EXERCISE DETAILS:
Up to and including the line that contains "Folding the sequences", write out each line of the material from its first line, exactly.

* * *

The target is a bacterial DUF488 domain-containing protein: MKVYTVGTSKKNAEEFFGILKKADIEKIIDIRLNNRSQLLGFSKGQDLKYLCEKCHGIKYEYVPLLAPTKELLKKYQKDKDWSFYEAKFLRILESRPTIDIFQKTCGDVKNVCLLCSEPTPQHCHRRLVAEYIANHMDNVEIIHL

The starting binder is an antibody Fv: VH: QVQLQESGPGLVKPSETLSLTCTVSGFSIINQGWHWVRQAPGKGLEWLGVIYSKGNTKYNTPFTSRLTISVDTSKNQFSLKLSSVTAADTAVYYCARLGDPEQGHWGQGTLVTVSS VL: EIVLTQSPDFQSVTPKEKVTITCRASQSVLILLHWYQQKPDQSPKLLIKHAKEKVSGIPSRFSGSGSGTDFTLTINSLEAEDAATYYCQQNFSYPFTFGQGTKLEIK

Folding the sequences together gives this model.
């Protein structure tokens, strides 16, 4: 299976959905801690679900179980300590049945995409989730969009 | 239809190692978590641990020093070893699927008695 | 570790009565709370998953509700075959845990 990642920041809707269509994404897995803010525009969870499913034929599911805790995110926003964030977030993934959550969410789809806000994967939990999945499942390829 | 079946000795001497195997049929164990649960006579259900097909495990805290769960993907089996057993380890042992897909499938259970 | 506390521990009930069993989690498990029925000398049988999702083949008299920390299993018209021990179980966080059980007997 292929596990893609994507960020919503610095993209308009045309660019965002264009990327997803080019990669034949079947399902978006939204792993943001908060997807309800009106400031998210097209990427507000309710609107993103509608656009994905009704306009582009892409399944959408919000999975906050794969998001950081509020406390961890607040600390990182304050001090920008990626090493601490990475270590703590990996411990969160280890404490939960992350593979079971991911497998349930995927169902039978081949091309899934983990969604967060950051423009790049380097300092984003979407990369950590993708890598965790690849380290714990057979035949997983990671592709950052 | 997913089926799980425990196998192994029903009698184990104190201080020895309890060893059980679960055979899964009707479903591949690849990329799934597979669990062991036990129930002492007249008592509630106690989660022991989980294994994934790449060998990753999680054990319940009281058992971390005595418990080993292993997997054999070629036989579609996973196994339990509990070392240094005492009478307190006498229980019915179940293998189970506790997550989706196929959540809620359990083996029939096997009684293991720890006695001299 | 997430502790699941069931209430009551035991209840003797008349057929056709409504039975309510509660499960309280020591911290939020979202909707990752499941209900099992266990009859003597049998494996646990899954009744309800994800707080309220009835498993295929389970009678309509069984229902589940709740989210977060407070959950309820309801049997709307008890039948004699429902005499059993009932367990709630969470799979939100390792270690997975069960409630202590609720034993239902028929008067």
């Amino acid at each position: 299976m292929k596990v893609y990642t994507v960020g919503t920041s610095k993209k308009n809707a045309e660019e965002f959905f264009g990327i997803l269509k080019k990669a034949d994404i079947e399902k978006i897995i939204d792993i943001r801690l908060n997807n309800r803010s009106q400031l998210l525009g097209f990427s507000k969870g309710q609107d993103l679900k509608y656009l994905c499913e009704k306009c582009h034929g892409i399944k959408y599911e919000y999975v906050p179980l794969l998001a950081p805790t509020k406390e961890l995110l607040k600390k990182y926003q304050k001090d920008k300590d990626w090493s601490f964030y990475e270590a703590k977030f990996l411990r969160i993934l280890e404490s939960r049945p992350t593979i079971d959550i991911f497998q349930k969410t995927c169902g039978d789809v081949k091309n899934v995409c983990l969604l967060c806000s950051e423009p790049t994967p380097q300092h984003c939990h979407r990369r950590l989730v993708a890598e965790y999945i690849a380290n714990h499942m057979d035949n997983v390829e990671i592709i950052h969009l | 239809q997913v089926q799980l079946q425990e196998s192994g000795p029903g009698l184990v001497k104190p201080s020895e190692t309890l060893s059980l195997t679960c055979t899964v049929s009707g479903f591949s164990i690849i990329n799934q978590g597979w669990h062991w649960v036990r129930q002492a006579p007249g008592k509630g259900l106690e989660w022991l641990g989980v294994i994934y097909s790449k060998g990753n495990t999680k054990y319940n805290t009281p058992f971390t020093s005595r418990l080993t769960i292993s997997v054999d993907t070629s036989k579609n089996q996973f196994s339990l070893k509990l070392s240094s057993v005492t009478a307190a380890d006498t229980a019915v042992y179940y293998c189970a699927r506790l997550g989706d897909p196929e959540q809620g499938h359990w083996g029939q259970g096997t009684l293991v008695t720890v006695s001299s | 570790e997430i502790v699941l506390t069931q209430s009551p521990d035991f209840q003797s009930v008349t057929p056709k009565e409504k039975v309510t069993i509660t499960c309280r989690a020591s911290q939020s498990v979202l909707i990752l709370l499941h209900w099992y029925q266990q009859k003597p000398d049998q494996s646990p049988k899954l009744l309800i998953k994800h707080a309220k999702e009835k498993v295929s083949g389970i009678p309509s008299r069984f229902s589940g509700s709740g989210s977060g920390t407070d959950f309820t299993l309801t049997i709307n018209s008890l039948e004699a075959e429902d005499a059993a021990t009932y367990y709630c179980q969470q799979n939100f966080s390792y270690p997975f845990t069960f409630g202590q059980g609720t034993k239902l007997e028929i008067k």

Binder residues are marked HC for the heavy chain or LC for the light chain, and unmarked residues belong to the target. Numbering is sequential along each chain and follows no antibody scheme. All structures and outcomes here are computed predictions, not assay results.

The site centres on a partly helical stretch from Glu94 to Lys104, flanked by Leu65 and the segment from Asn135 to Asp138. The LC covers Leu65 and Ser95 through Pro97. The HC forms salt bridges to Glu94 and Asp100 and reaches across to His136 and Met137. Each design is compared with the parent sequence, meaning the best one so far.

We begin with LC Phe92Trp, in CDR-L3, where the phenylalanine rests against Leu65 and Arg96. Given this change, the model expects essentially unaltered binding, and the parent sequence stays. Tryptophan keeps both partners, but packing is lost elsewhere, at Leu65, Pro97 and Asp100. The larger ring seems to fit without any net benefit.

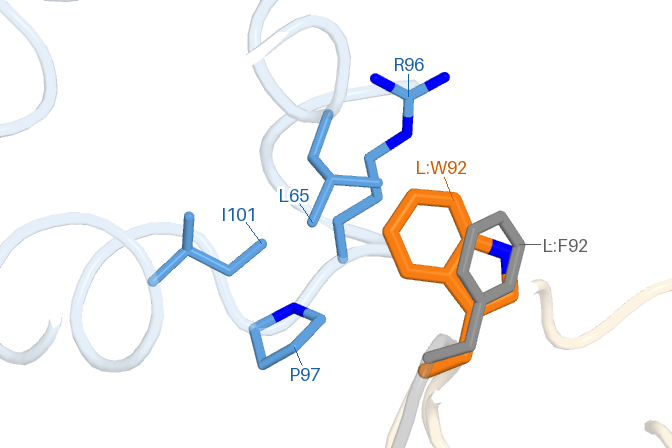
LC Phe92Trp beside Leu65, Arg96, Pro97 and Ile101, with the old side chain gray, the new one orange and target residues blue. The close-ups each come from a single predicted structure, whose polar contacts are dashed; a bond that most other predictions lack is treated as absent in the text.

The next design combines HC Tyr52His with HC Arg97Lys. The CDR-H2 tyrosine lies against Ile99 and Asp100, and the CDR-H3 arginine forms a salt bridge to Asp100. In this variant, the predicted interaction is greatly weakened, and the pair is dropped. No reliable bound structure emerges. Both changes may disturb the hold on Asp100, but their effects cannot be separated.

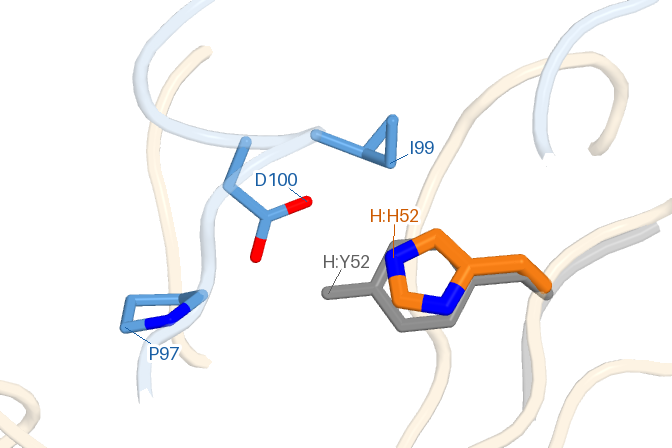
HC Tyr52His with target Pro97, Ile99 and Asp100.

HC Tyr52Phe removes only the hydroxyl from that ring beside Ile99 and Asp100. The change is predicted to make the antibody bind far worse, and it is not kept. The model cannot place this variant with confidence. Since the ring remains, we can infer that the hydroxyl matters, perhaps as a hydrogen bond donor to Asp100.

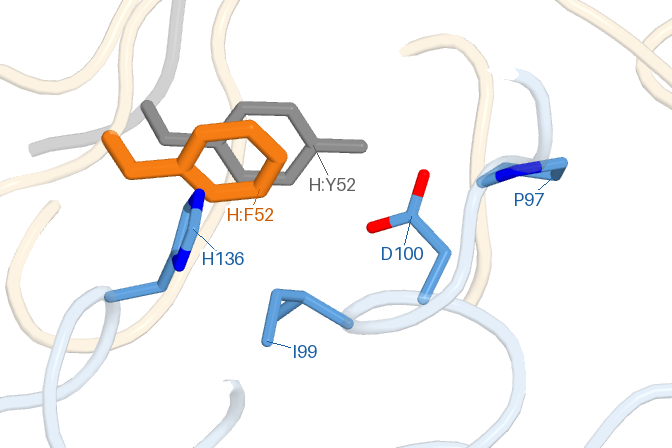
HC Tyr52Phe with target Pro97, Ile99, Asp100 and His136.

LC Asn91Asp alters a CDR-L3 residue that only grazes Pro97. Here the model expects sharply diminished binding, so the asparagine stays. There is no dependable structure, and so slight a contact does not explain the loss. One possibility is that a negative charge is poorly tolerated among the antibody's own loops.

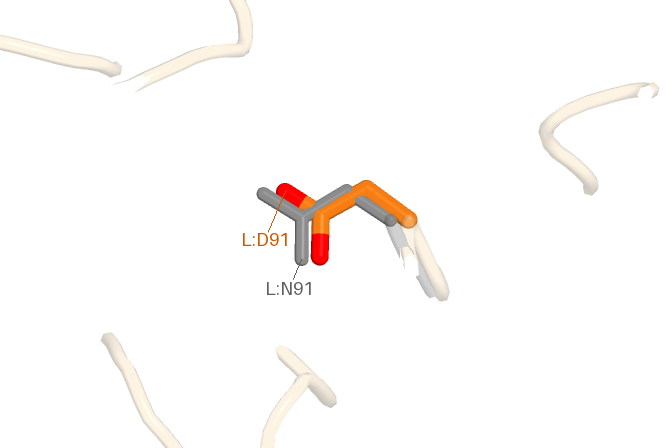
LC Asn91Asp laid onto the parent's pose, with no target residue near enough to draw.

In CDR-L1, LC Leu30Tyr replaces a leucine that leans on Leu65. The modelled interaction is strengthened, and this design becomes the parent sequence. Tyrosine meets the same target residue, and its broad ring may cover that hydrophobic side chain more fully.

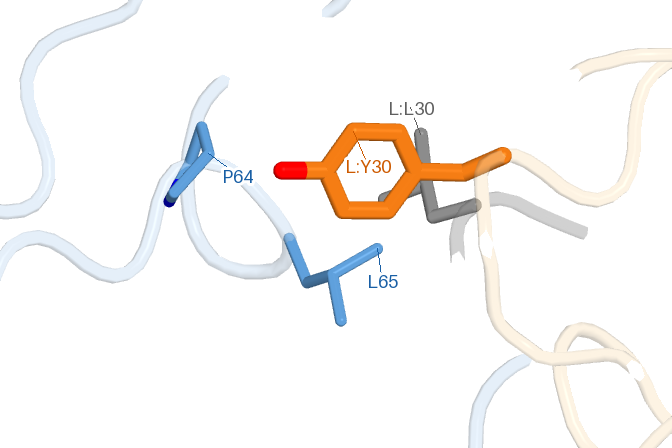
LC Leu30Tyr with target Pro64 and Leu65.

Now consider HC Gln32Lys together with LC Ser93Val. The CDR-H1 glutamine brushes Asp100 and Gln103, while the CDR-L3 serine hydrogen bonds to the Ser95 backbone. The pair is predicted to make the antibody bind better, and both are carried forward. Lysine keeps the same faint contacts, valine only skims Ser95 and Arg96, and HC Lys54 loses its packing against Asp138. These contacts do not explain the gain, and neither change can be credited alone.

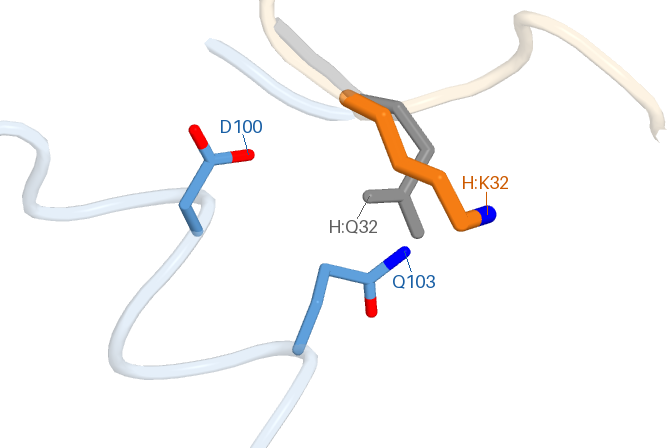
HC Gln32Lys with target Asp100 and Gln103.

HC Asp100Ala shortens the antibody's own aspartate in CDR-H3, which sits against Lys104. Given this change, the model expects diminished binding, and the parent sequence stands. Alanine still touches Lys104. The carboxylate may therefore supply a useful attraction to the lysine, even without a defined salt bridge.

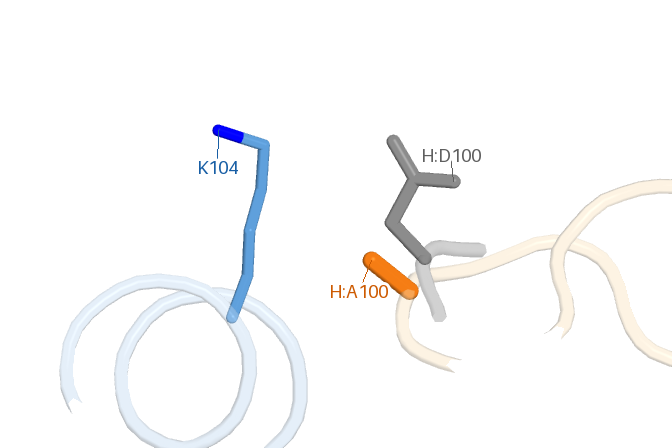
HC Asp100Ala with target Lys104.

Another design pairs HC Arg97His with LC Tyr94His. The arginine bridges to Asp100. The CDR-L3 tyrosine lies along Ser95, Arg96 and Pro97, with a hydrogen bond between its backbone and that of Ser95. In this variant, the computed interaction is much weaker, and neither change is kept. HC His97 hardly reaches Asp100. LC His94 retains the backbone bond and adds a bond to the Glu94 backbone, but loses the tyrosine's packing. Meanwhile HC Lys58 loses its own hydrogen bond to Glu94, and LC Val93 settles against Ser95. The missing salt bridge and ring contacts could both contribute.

* * *

RESULT FOR THIS EXERCISE:
The target is a bacterial DUF488 domain-containing protein: MKVYTVGTSKKNAEEFFGILKKADIEKIIDIRLNNRSQLLGFSKGQDLKYLCEKCHGIKYEYVPLLAPTKELLKKYQKDKDWSFYEAKFLRILESRPTIDIFQKTCGDVKNVCLLCSEPTPQHCHRRLVAEYIANHMDNVEIIHL

The starting binder is an antibody Fv: VH: QVQLQESGPGLVKPSETLSLTCTVSGFSIINQGWHWVRQAPGKGLEWLGVIYSKGNTKYNTPFTSRLTISVDTSKNQFSLKLSSVTAADTAVYYCARLGDPEQGHWGQGTLVTVSS VL: EIVLTQSPDFQSVTPKEKVTITCRASQSVLILLHWYQQKPDQSPKLLIKHAKEKVSGIPSRFSGSGSGTDFTLTINSLEAEDAATYYCQQNFSYPFTFGQGTKLEIK

Folding the sequences together gives this model.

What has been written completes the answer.